== Stored data entries ==
+ + +

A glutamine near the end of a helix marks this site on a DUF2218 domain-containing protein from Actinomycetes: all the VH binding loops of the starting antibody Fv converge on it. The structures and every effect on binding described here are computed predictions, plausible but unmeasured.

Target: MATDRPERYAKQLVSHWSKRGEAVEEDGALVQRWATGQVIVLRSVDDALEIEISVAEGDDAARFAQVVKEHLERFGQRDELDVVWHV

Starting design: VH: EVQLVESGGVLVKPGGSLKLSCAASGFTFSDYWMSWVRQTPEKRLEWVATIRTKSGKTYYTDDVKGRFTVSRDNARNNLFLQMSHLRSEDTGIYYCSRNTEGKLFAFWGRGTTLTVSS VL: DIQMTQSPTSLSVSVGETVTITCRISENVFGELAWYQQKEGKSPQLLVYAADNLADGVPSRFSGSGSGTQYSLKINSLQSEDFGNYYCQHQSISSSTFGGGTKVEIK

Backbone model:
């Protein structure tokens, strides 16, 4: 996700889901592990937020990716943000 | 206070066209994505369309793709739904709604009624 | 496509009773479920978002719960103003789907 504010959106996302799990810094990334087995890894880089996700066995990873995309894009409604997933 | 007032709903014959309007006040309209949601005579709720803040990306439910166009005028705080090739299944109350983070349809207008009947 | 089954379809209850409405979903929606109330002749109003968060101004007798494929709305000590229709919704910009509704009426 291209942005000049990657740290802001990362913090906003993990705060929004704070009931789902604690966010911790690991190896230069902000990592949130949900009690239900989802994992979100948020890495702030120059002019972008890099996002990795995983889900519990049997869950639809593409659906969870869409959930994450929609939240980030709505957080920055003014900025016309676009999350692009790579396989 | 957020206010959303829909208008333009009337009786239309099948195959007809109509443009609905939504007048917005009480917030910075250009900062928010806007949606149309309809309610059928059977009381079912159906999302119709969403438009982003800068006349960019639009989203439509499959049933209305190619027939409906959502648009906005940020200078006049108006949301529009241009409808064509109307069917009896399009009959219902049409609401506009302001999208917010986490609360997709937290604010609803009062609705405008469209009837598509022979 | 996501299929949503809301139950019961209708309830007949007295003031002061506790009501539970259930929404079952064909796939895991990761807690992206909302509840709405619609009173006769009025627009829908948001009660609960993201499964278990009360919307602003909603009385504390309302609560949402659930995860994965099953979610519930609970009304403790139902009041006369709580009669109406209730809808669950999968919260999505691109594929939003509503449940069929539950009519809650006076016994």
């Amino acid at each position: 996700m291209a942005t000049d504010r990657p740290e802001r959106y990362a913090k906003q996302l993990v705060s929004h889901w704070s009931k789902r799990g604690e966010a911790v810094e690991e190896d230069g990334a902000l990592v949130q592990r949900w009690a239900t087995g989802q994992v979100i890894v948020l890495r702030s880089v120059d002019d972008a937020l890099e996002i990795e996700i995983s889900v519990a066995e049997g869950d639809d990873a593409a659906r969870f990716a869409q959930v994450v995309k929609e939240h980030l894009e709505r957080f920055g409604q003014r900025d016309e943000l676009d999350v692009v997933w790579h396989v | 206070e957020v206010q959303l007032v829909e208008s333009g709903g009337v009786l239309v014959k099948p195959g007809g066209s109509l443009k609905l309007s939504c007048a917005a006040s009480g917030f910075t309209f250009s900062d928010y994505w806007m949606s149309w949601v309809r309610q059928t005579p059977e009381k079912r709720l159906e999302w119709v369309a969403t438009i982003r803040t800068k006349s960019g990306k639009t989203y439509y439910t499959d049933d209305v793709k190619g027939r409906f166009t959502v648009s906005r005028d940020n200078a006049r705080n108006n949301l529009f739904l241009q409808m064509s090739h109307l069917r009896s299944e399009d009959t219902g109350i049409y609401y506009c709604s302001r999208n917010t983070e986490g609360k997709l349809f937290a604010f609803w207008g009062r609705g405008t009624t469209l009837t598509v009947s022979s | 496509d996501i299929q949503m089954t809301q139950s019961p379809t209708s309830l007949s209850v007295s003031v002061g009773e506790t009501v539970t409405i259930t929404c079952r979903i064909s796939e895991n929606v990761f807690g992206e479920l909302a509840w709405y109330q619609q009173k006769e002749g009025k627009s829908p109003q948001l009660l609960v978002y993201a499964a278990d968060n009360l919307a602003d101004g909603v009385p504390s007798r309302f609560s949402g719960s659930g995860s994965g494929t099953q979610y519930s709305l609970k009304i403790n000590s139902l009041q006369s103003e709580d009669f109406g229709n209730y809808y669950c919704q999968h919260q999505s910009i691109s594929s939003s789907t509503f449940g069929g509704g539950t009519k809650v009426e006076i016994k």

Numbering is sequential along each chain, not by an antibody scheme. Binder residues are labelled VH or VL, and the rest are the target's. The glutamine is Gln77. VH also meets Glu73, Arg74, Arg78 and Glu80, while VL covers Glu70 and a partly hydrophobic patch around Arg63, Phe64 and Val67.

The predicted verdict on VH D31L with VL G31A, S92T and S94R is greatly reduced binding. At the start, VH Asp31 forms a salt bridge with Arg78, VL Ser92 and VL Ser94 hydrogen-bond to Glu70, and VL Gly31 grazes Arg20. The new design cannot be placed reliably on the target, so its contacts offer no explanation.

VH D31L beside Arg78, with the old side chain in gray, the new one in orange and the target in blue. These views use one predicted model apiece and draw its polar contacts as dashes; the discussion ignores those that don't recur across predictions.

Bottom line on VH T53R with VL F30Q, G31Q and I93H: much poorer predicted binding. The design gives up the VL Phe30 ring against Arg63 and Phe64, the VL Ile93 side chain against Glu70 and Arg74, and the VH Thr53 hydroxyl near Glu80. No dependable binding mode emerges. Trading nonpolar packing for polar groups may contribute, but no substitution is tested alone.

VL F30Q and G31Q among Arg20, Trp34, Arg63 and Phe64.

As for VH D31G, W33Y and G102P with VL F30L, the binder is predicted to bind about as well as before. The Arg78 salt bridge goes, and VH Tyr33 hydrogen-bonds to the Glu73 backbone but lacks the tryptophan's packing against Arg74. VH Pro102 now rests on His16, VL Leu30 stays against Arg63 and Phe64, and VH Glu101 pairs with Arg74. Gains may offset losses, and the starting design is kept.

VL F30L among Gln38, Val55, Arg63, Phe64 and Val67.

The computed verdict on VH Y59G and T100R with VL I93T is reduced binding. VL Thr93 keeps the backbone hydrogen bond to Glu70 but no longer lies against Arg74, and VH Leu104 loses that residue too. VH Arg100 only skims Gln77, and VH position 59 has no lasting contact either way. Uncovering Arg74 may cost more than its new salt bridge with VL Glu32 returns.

+ + +

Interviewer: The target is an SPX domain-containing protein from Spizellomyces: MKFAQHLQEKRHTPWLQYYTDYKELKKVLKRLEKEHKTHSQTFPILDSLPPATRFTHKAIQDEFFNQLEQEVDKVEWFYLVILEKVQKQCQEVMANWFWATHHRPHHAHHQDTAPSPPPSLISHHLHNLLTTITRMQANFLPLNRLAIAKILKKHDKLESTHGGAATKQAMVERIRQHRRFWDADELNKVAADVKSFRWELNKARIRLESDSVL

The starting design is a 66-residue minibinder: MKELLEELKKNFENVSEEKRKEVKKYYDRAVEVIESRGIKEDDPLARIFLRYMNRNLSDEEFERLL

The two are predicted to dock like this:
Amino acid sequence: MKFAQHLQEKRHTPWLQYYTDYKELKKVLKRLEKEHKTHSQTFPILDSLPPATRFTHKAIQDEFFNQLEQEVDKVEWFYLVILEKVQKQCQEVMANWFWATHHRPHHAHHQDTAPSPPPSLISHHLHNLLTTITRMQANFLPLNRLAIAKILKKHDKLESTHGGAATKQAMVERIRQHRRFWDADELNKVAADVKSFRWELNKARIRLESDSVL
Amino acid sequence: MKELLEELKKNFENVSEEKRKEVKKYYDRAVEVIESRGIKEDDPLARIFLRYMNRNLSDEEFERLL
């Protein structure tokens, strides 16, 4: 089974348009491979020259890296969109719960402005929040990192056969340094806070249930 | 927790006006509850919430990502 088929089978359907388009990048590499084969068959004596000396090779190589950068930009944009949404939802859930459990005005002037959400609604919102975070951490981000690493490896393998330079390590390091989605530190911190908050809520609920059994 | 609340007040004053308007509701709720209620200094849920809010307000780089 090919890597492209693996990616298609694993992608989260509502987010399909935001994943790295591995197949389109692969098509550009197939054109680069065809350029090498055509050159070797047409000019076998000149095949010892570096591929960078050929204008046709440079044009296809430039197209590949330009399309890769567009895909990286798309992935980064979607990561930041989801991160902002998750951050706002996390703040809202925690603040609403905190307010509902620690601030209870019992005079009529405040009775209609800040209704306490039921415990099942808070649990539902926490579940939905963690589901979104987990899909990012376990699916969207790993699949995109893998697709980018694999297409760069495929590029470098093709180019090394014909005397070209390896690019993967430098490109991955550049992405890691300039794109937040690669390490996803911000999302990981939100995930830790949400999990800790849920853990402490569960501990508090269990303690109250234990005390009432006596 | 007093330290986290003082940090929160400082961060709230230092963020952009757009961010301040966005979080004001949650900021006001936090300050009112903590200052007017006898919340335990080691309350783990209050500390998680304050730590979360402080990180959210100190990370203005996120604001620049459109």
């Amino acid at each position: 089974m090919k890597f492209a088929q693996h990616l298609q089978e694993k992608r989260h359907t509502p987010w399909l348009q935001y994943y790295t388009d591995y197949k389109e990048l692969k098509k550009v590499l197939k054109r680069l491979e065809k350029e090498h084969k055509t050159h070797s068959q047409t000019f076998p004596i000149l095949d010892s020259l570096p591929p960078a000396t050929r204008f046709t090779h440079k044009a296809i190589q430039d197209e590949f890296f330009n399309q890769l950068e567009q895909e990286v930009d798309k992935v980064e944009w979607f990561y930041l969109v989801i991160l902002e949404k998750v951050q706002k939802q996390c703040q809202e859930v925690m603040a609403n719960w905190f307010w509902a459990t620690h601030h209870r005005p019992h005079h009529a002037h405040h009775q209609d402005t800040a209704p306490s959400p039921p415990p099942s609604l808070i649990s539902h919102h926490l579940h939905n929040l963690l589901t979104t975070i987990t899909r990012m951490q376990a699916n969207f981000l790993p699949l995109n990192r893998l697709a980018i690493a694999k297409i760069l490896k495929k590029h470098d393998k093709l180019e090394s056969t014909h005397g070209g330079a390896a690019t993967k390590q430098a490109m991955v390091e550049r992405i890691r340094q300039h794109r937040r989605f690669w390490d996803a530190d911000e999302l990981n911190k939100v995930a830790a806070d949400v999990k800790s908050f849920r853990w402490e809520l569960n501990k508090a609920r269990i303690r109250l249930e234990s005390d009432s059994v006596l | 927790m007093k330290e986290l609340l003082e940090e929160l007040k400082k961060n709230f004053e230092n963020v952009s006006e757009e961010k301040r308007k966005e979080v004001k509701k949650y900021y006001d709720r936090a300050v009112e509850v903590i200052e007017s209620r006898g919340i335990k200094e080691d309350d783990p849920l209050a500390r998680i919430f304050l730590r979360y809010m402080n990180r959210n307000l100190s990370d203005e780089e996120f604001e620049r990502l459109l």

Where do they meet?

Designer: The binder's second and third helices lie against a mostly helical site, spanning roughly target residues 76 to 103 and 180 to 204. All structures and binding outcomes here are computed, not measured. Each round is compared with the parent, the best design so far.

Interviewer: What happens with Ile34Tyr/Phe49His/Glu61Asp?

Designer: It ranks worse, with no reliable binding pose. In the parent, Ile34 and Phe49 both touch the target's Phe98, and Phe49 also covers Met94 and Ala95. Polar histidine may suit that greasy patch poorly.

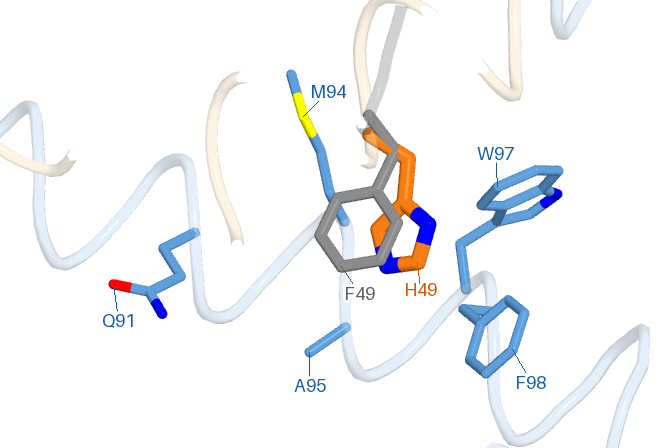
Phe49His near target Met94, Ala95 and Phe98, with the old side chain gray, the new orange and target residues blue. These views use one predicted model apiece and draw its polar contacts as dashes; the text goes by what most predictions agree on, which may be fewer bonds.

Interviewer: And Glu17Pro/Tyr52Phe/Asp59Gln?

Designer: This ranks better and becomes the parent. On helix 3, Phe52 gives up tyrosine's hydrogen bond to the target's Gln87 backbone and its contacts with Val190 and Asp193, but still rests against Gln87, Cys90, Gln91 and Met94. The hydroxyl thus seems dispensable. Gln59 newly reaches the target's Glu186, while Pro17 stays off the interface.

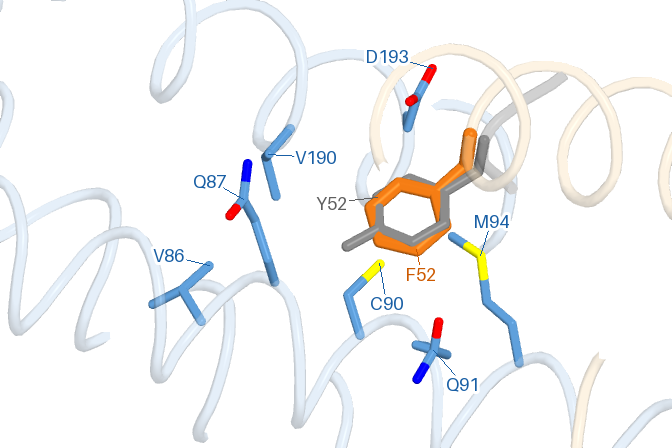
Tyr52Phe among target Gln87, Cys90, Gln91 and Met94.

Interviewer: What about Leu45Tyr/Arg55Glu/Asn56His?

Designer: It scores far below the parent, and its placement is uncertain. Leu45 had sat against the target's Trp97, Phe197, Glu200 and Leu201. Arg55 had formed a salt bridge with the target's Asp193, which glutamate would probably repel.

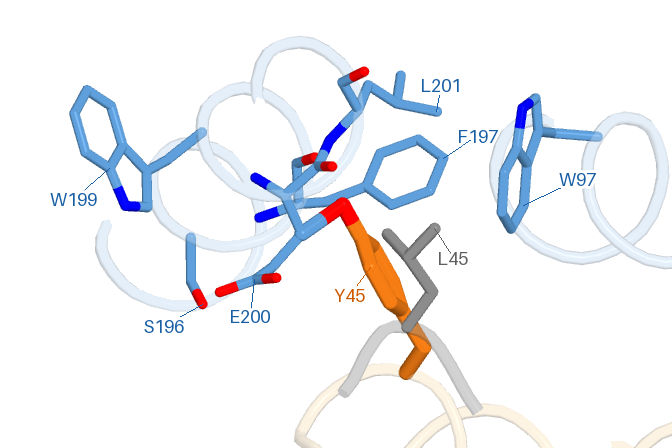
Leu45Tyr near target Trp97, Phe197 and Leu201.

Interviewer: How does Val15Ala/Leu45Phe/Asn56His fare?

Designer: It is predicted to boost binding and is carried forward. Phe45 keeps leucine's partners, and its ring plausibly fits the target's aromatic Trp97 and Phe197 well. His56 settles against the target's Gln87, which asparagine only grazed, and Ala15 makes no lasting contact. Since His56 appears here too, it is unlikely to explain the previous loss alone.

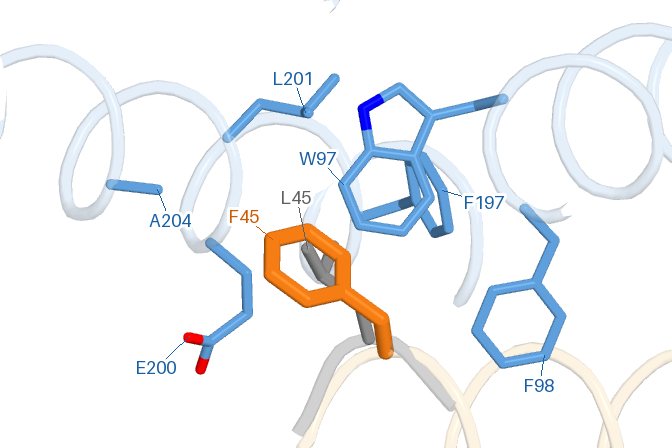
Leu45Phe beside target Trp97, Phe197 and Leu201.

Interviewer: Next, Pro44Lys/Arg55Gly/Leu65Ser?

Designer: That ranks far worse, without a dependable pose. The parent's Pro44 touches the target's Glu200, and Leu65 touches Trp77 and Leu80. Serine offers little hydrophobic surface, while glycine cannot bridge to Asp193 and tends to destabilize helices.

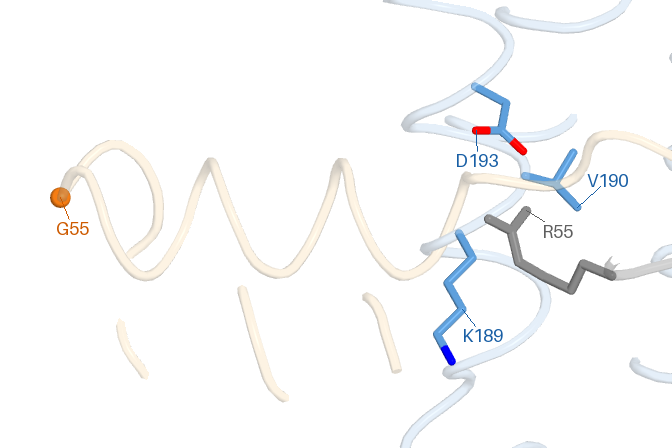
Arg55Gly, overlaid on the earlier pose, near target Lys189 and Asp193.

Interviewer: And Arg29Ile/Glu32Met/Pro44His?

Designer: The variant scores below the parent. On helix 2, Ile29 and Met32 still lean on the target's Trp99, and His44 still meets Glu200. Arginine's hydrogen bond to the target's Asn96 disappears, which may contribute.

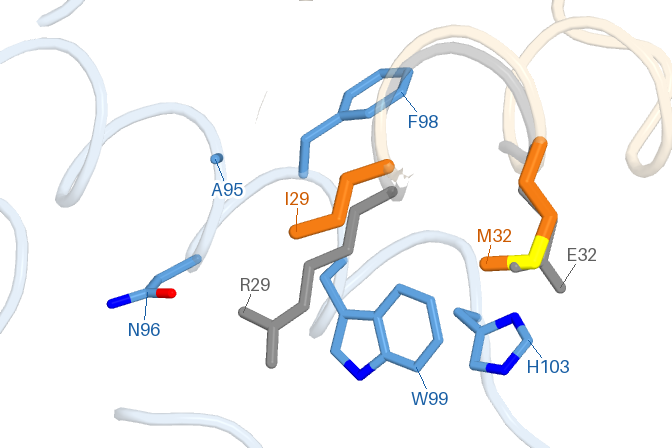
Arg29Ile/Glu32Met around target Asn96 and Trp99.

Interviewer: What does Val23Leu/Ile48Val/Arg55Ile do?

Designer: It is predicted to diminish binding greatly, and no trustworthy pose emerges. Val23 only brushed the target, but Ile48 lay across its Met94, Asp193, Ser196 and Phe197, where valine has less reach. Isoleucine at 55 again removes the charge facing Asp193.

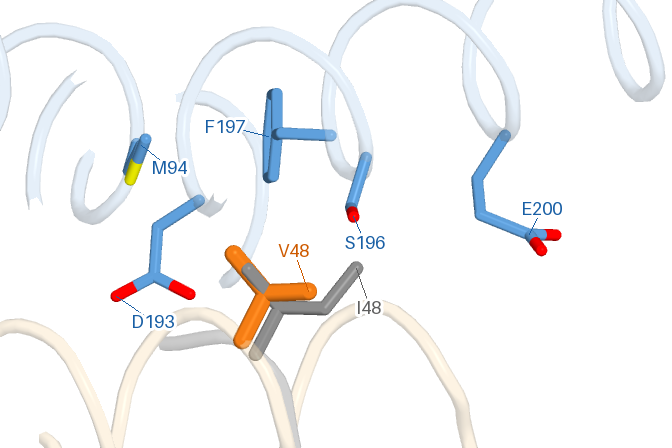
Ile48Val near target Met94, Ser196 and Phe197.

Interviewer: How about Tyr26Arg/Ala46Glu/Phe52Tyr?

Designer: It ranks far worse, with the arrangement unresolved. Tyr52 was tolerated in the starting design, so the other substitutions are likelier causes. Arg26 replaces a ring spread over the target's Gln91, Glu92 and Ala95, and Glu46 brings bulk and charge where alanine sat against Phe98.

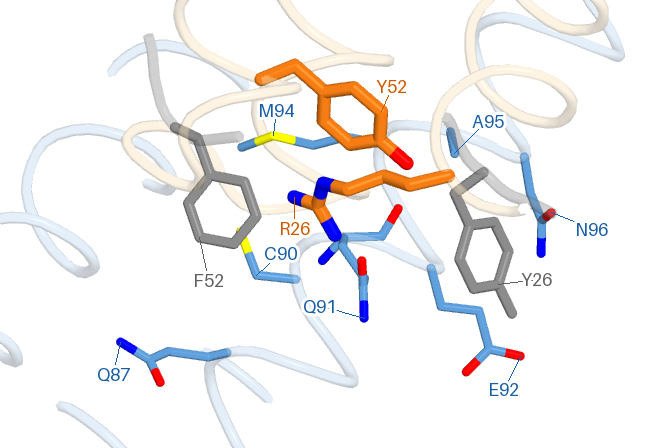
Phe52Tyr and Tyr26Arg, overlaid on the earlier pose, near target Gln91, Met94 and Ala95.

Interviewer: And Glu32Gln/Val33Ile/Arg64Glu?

+ + +

== Task to complete ==
Could you write out, exactly as they stand, only the lines above that begin at the line with "As for VH D31G, W33Y" and stop after the line with "VL F30L among"?

== Solved exercise ==
As for VH D31G, W33Y and G102P with VL F30L, the binder is predicted to bind about as well as before. The Arg78 salt bridge goes, and VH Tyr33 hydrogen-bonds to the Glu73 backbone but lacks the tryptophan's packing against Arg74. VH Pro102 now rests on His16, VL Leu30 stays against Arg63 and Phe64, and VH Glu101 pairs with Arg74. Gains may offset losses, and the starting design is kept.

VL F30L among Gln38, Val55, Arg63, Phe64 and Val67.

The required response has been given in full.